My good friend, Jim Price (Spencer Fane, out of Kansas City) asked Traylor a question regarding the Trump Administration’s enforcement position on which types of cases will head in the criminal direction as opposed to civil enforcement. In particular, the question focused on how will the current USEPA decide which cases are brought as criminal cases versus those brought as civil cases (in the past there has been a sense that the primary distinguishing factor has been how the case initially arose – USEPA CID or the civil side).

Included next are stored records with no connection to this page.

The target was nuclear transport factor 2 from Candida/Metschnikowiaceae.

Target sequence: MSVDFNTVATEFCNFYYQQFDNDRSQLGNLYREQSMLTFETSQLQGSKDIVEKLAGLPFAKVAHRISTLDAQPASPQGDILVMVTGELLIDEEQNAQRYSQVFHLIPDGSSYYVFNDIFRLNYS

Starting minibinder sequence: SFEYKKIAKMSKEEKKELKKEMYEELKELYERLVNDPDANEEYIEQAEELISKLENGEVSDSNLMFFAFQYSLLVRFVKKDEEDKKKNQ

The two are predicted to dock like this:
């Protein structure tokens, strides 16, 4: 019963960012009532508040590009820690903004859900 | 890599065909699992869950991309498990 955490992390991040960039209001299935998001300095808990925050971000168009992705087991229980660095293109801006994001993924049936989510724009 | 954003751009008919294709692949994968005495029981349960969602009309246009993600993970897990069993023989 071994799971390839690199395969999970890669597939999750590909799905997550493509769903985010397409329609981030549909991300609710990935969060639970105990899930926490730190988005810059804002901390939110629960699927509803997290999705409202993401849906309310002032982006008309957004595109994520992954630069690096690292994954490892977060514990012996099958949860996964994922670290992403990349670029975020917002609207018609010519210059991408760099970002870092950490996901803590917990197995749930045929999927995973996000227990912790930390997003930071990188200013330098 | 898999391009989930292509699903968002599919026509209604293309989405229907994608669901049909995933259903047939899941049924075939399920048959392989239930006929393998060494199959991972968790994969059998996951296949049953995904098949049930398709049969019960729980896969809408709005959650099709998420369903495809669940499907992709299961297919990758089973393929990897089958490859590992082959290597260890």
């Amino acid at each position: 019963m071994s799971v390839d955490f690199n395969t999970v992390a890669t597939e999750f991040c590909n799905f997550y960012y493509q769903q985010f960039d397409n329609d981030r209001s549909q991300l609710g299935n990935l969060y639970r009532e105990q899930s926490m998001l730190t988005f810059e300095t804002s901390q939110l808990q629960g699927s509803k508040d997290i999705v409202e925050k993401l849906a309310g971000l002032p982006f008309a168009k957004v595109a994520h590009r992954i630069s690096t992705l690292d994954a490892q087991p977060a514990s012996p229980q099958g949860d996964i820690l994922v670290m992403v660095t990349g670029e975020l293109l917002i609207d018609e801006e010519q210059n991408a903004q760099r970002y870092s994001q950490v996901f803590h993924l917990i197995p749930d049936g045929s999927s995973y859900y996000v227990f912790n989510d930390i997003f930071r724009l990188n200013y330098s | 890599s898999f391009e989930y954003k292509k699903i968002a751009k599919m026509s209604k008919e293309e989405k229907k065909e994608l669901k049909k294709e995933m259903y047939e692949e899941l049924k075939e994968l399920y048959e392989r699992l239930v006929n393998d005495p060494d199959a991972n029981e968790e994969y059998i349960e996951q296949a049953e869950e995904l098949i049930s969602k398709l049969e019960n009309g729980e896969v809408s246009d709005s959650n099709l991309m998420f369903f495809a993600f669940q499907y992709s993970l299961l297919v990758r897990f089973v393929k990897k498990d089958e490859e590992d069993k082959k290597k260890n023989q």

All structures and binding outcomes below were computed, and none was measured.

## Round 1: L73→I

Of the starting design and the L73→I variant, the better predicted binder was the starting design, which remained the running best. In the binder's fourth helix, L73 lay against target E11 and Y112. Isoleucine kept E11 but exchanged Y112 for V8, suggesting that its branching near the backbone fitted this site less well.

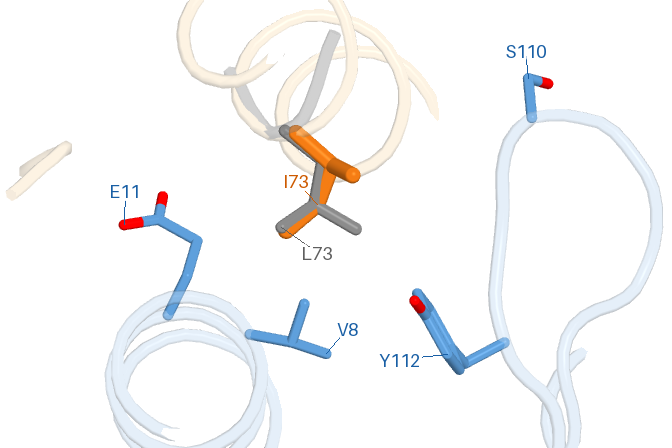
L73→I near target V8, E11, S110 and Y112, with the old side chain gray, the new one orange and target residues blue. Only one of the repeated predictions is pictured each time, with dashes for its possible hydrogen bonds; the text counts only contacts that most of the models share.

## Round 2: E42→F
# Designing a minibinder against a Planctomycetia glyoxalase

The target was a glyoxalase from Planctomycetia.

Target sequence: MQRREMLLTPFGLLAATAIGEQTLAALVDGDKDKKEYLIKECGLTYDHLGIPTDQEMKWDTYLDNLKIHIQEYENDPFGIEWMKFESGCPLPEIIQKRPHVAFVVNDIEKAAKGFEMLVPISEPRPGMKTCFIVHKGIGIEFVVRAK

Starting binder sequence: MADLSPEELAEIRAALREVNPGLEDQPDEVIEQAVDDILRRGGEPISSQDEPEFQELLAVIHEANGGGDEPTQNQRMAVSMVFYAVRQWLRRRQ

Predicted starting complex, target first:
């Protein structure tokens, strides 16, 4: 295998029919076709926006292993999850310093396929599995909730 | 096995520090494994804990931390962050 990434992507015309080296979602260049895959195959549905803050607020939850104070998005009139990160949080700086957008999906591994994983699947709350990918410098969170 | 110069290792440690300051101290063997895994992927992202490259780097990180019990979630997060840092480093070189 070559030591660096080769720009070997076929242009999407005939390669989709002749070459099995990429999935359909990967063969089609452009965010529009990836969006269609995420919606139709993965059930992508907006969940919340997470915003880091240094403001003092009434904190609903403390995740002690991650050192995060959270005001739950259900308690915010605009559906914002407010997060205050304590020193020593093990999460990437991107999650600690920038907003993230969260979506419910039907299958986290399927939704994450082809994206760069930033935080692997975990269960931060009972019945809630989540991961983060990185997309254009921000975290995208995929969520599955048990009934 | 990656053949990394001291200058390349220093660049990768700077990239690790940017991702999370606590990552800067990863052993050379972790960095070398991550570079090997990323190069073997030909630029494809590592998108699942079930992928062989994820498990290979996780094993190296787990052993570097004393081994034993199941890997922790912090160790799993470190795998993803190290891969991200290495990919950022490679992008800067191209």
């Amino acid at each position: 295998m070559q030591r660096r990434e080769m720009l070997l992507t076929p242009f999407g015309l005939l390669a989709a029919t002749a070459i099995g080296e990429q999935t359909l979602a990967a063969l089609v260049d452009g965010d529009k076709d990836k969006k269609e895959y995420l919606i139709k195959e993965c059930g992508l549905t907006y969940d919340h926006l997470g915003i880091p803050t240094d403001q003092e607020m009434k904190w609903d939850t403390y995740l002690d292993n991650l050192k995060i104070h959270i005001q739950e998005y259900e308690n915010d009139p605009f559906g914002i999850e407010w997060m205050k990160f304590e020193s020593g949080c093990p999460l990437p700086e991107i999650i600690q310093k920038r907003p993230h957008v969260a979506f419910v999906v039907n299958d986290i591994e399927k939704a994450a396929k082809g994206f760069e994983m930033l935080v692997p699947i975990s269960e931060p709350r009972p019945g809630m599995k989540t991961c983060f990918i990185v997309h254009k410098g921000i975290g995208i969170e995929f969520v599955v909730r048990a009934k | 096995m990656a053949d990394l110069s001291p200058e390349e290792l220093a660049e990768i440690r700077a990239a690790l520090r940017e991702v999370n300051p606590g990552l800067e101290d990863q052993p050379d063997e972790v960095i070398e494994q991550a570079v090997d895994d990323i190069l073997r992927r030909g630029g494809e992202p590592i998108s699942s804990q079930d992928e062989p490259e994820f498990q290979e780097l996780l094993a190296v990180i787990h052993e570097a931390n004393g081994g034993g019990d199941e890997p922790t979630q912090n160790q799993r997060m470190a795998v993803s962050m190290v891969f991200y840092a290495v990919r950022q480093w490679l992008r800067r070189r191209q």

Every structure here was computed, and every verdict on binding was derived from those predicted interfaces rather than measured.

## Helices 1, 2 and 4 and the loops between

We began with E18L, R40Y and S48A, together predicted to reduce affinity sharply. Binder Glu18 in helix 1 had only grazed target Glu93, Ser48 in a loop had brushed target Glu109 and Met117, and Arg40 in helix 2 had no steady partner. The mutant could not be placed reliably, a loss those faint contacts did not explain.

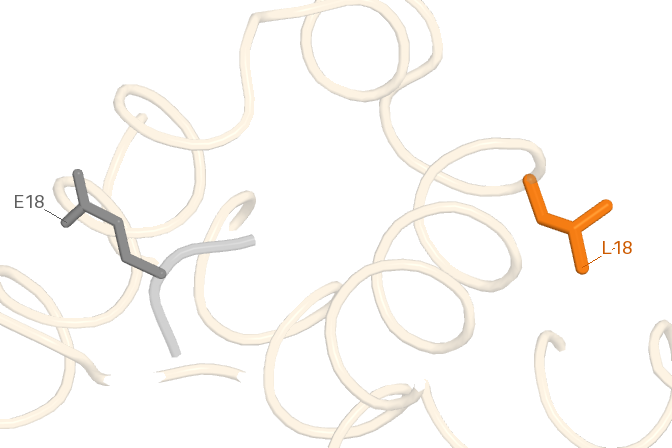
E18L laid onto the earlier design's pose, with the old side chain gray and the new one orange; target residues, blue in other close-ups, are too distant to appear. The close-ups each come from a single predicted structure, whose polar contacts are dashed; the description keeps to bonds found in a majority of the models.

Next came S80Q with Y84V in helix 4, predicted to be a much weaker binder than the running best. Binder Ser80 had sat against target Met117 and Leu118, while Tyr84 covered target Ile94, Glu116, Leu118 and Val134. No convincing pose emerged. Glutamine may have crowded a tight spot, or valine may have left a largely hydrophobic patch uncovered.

After allowing that, because of the general intent mens rea, there is no real difference between a civil and a criminal matter, Traylor specifically referenced the 1994 Devaney Memorandum as the key directive for the Trump Administration in determining whether a case should go criminal versus civil. The 1994 Devaney Memorandum concludes that only the most significant and egregious violators ought to be investigated and prosecuted criminally. The 1994 Devaney Memorandum can be found here: https://www.epa.gov/sites/production/files/documents/exercise.pdf
A BIG SHOUT OUT to the ABA and the fine people at Sidley (Ben Tannen, Justin Savage) for organizing/hosting/moderating (as well as all of the others behind the scenes) for making the event a success.
Also, a shout out to my friend Andrew Brought (also Spencer Fane, out of Kansas City) for inspiring this blog post.